START Extracted material

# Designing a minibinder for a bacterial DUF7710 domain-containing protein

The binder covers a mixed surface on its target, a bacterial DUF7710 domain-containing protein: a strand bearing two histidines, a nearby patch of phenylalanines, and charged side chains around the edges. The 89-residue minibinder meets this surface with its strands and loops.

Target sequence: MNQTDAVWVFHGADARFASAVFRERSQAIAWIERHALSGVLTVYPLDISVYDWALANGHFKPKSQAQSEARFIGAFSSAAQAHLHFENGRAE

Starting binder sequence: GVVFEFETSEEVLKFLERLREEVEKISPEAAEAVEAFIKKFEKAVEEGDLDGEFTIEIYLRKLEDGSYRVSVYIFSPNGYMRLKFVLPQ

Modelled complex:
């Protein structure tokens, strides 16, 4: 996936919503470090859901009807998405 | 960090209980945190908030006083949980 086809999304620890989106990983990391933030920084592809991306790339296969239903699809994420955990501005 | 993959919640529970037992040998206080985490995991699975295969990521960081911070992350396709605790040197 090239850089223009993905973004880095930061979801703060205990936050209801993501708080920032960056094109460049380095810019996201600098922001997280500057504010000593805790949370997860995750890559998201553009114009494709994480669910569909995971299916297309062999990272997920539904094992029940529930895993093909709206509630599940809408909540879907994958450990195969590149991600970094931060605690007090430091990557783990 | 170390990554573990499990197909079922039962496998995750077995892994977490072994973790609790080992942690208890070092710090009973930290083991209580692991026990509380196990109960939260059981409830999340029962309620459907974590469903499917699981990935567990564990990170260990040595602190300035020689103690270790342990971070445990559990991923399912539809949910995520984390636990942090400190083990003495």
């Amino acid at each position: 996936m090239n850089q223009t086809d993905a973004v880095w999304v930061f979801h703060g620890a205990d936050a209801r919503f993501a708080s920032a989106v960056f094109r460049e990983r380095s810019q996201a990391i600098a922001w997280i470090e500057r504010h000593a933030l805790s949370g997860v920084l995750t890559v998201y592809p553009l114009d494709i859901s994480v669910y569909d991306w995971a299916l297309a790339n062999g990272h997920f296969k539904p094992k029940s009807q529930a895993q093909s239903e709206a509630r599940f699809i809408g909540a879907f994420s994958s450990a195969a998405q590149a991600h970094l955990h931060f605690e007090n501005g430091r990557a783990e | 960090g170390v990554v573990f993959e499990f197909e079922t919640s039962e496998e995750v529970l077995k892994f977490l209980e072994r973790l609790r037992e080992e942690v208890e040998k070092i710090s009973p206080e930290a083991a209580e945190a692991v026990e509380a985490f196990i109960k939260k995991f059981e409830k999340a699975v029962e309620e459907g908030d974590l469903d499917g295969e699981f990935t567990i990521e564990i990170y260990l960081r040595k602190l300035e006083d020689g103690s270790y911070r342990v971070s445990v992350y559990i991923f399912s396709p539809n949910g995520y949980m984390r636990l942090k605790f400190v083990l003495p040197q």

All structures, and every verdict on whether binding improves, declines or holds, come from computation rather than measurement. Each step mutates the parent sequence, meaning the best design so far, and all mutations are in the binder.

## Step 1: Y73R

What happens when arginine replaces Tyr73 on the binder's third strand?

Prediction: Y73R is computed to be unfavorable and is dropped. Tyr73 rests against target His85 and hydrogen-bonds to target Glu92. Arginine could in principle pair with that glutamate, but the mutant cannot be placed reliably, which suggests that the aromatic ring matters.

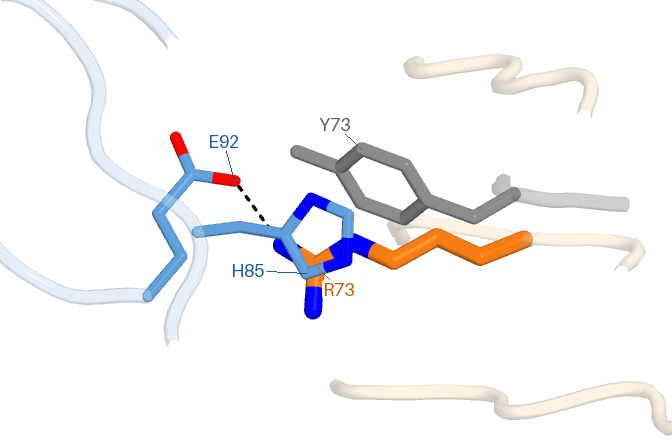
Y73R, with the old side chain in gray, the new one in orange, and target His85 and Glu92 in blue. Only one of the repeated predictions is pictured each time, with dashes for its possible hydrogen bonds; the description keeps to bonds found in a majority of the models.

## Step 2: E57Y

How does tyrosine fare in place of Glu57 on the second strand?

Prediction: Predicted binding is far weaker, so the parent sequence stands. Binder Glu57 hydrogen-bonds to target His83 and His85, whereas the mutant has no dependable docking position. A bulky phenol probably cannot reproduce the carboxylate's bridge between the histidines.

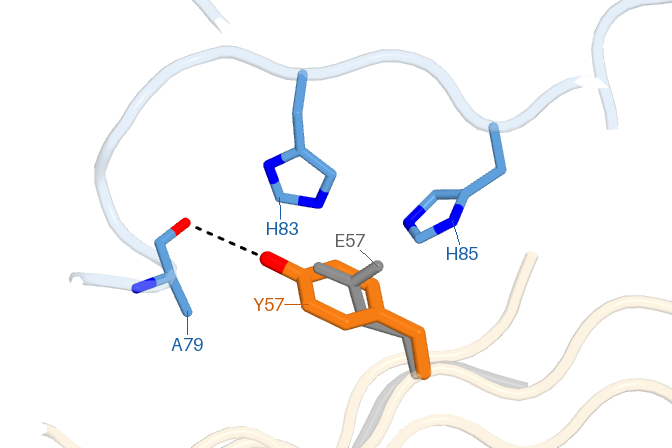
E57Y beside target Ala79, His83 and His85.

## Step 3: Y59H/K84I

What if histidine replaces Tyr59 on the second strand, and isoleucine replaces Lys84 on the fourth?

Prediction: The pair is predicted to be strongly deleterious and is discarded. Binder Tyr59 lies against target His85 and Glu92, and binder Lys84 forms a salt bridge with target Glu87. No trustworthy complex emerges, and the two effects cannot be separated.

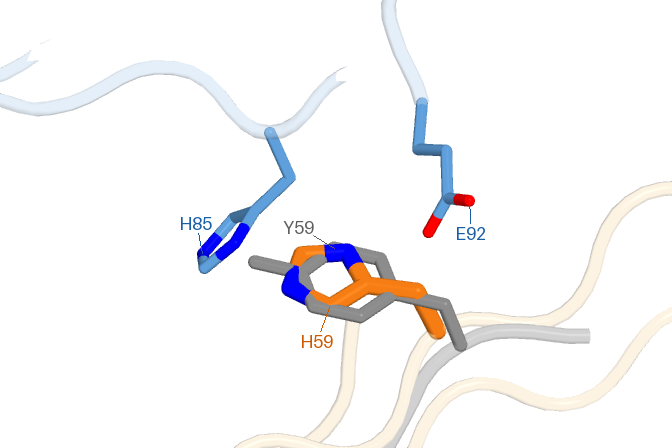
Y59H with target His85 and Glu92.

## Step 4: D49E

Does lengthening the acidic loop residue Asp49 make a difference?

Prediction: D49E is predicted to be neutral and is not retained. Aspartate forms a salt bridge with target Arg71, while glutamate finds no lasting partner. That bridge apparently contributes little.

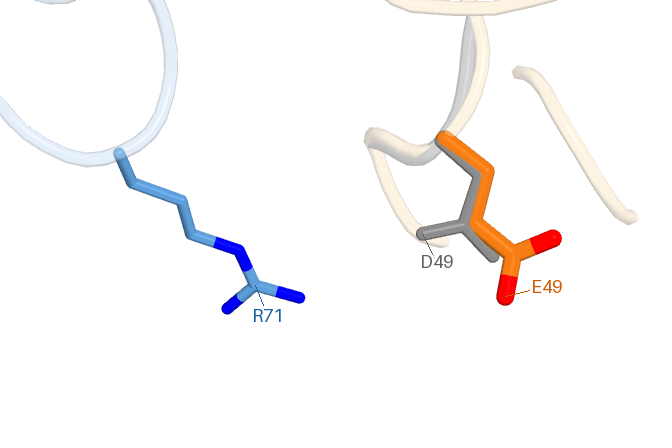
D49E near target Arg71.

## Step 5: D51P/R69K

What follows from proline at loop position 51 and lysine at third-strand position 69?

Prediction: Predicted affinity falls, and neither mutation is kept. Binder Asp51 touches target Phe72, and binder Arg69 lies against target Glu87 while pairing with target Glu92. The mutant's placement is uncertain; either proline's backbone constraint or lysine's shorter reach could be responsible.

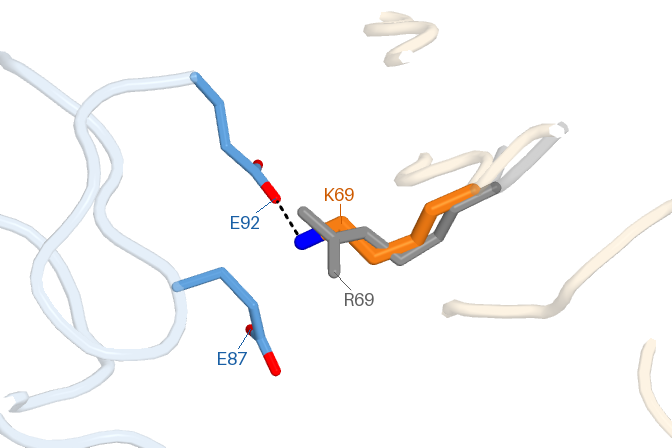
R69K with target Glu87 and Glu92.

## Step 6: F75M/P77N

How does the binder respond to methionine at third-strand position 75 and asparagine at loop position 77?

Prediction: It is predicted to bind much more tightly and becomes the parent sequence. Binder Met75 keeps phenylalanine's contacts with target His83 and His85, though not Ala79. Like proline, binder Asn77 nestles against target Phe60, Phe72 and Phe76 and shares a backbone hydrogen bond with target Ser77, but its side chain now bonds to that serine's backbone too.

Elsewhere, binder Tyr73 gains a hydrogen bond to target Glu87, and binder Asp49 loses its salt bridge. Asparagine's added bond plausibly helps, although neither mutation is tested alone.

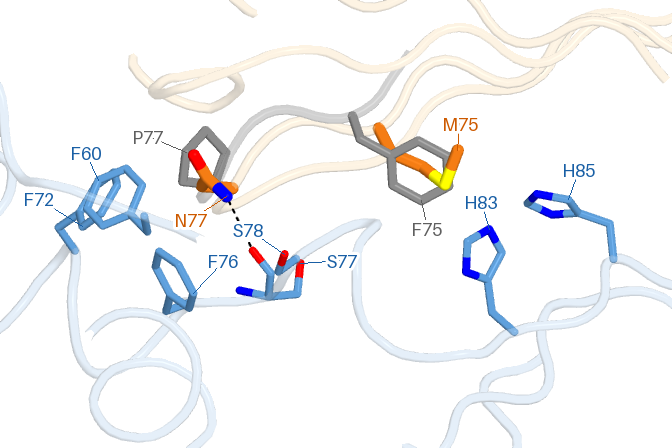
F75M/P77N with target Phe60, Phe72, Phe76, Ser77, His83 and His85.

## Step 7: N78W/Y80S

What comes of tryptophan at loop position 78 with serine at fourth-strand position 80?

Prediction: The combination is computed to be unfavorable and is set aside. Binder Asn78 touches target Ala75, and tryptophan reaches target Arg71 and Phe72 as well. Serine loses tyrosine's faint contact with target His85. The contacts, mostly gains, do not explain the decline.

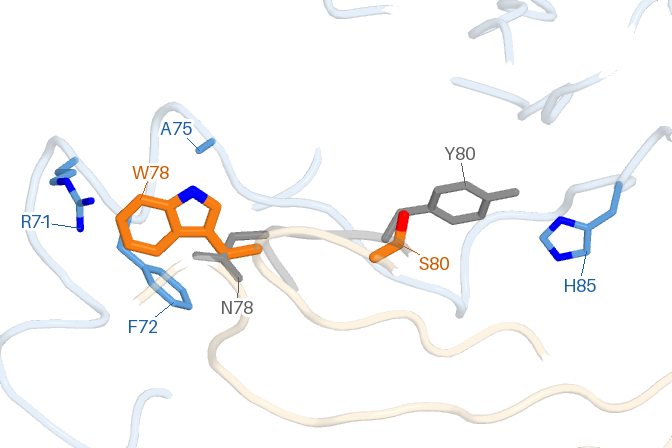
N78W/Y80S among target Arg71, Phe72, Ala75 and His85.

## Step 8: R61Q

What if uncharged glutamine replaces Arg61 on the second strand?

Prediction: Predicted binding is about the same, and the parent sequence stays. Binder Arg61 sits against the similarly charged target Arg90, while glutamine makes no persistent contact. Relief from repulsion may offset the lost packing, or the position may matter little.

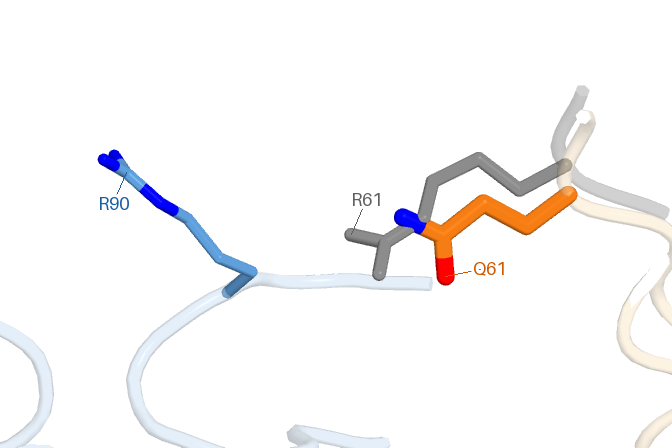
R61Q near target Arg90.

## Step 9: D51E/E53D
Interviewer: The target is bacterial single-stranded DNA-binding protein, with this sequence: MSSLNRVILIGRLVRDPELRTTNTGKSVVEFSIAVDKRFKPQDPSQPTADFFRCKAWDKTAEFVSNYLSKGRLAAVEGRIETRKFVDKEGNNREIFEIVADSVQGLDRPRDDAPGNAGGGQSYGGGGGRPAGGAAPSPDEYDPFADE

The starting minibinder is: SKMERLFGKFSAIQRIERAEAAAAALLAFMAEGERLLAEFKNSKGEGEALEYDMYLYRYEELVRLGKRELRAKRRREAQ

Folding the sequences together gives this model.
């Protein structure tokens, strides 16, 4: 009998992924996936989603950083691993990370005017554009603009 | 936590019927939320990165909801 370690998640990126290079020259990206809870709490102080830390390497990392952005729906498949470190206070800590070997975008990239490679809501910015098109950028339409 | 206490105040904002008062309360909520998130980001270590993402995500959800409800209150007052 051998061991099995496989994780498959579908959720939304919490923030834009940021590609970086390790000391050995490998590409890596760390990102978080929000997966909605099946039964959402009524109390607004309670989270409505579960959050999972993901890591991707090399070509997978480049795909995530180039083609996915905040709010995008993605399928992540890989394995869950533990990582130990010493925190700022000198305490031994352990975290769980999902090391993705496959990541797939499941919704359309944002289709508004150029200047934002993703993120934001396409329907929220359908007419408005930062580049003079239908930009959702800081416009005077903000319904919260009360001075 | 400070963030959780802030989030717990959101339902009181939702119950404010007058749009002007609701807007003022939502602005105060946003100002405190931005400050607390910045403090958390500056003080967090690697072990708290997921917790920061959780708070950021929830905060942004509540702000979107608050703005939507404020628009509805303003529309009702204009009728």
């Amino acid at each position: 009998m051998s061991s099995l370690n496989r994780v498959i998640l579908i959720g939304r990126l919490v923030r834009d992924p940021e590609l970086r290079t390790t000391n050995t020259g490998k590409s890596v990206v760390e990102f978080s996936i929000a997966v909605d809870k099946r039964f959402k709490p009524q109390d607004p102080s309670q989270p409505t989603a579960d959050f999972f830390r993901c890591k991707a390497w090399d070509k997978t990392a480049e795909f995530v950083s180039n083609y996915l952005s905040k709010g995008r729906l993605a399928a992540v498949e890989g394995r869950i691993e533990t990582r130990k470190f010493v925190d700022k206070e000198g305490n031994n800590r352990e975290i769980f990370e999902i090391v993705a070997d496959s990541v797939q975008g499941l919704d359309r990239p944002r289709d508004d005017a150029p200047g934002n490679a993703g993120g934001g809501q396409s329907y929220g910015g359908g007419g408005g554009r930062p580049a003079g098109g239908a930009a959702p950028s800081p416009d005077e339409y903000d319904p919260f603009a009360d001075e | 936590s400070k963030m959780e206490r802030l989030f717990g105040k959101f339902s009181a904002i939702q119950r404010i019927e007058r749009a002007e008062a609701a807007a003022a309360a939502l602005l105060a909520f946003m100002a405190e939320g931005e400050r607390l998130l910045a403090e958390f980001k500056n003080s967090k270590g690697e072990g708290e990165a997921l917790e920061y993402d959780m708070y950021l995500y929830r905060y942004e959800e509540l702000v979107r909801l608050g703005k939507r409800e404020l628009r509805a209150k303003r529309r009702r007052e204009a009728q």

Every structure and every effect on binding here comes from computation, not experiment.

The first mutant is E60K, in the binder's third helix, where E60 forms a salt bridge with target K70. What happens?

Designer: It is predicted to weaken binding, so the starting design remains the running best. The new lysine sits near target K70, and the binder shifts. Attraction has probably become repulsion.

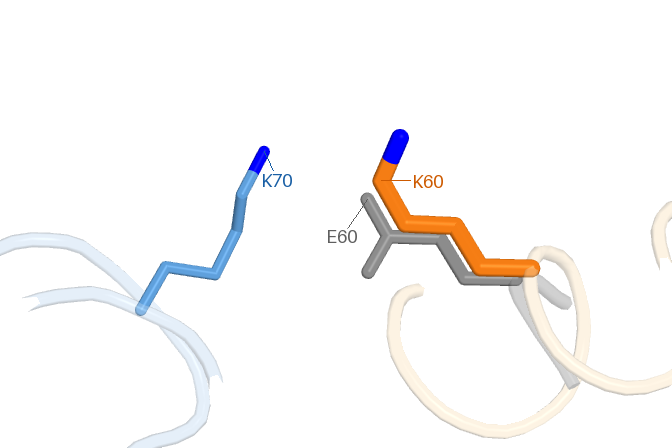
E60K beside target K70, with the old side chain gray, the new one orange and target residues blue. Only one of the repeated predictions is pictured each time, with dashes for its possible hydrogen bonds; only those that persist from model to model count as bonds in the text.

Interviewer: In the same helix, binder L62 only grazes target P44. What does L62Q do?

END Extracted material

* [Directions for this task]: Your copy should hold the lines from the one with "All structures, and" up to and including the one with "How does tyrosine", exactly as in the data above, and no pictures.

* [Your solution]:
All structures, and every verdict on whether binding improves, declines or holds, come from computation rather than measurement. Each step mutates the parent sequence, meaning the best design so far, and all mutations are in the binder.

## Step 1: Y73R

What happens when arginine replaces Tyr73 on the binder's third strand?

Prediction: Y73R is computed to be unfavorable and is dropped. Tyr73 rests against target His85 and hydrogen-bonds to target Glu92. Arginine could in principle pair with that glutamate, but the mutant cannot be placed reliably, which suggests that the aromatic ring matters.

Y73R, with the old side chain in gray, the new one in orange, and target His85 and Glu92 in blue. Only one of the repeated predictions is pictured each time, with dashes for its possible hydrogen bonds; the description keeps to bonds found in a majority of the models.

## Step 2: E57Y

How does tyrosine fare in place of Glu57 on the second strand?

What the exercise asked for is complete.